Sunday, March 13, 2016

RINO Ex-Senator D'Amato: Trying To Stop Trump @ Convention "Will Spark Revolution"

by JASmius



The man who gave us "Senator Chucky Schumer" is, I think, a vast distance behind the intellectual curve over what's going on with Trumpmania:

Former Senator Al D'Amato, R-NY, says any effort to take away [the] nomination from Donald Trump at the Republican convention in Cleveland this summer is likely to cause a "revolution" in the party.

Do tell.  Is this a tacit admission and approval of the mob violence that Trump foments from his supporters (at least until they're confronted by a bigger mob)?  If so, that convention might be even more "entertaining" than even I imagined.

Speaking Sunday to John Catsimatidis on his popular talk show, D'Amato blasted Mitt Romney for his recent anti-Trump speech, saying that the 2012 GOP presidential nominee shouldn't mobilize against the real estate mogul.

Why not, Al?  Isn't he entitled to his opinion, and to act upon it, just like you?

"You've got people like that trying to stop Trump....

The "real sin," apparently.

....and I think they should be ashamed of themselves," D'Amato said.

Why, Al?  Wouldn't you be doing the same thing in their position?

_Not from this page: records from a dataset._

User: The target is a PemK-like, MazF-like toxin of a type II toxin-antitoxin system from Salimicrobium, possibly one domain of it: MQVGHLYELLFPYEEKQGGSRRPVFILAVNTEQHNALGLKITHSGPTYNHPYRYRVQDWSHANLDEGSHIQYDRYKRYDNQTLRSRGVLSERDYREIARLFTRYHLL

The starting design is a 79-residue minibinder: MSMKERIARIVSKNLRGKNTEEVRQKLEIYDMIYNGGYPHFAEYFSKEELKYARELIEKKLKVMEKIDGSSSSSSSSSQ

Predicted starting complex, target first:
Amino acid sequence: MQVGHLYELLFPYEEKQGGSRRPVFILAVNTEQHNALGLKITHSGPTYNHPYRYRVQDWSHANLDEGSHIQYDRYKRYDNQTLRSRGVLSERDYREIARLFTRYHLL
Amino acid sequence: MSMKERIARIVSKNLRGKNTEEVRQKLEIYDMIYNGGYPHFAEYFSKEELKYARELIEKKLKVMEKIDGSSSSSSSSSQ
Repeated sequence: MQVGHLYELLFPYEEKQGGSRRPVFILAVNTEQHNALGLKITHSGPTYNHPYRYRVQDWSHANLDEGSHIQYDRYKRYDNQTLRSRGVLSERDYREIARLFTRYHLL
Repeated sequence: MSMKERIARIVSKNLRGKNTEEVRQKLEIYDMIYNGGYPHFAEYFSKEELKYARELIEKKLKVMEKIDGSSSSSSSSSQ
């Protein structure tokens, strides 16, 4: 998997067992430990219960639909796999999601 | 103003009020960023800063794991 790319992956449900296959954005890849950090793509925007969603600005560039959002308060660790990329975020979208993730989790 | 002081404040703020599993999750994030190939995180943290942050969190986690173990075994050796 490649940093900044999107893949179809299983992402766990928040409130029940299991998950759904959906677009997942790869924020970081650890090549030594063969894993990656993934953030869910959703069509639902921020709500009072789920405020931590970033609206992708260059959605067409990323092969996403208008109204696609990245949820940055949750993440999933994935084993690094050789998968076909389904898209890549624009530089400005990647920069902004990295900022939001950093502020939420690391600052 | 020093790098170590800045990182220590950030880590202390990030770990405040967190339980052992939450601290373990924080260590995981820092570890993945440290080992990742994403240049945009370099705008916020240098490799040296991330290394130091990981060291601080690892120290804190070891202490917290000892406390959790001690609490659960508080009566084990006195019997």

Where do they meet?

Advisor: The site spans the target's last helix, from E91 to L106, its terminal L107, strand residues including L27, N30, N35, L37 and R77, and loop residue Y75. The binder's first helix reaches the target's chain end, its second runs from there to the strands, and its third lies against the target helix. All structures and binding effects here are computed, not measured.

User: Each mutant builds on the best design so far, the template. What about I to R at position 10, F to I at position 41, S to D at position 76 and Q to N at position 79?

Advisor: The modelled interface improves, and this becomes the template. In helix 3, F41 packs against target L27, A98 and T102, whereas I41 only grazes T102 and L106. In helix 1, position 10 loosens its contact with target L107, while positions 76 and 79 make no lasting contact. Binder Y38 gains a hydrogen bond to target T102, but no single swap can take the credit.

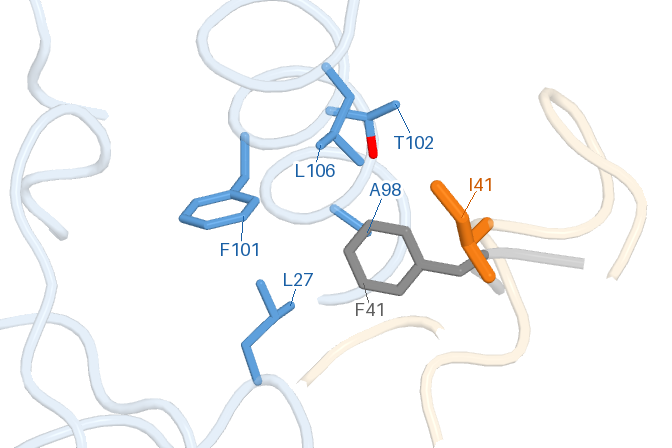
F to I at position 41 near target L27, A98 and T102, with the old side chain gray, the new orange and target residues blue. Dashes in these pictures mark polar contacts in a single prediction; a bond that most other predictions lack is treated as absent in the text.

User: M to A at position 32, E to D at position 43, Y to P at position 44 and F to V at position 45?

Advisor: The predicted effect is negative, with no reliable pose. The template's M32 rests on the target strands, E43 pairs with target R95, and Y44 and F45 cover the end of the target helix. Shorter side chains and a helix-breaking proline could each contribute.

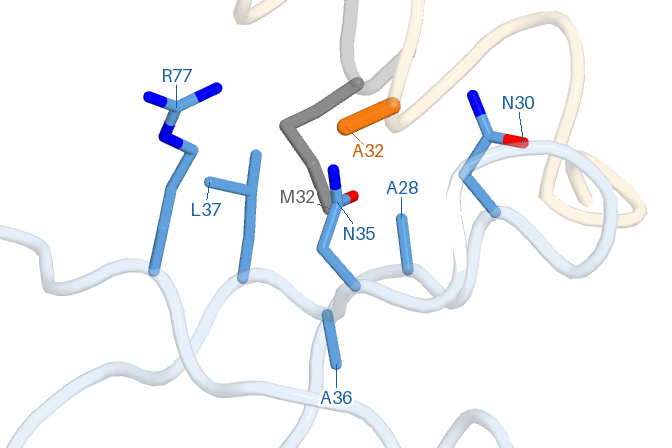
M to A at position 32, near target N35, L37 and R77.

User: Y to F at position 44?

"If they want to be for a candidate, be for a candidate, come out for the candidate, campaign for the candidate. But don't just go on with this business, 'We want a stalemated convention so that the powerbrokers – whoever's left of them – can decide.'"

They're against Trump.  They want to stop him.  A brokered convention is probably the only (and highly unlikely) way left to possibly accomplish that, and is part of, in a last resort sense, that very campaigning.  C'mon, Al, you were part of the "establishment," once; you must be aware of all this.

D'Amato warned that such a measure would drive away the voters that the real estate mogul has attracted to the party and would alienate the rest of Trump's supporters.

Al, Trump's supporters are already alienated from the party.  That's why I've been calling it a hostile takeover for the past nine months.  It seems lost in all the Trumplican rationalizing and excuse-making, including on this very site, that Trump and his supporters are not conservatives - either defectors or "never-were's" - and their hostile takeover of the GOP will displace and exile true conservatives - which, yes, includes the dreaded "establishment" - from national politics in favor of an older strain of "politically incorrect" statism with fascistic personality cult overtones - call it an Americanized "Mussolini Template" - that will abandon the "defectors" in the Trumplican ranks as soon as he has the nomination and thus no longer needs to pander to their imagined right-wing sensibilities (i.e. "anger" at all the wrong people) anymore.  And judging by the unthinking depthlessness of their devotion, it will be far, far too late before they ever realize how badly they're getting swindled.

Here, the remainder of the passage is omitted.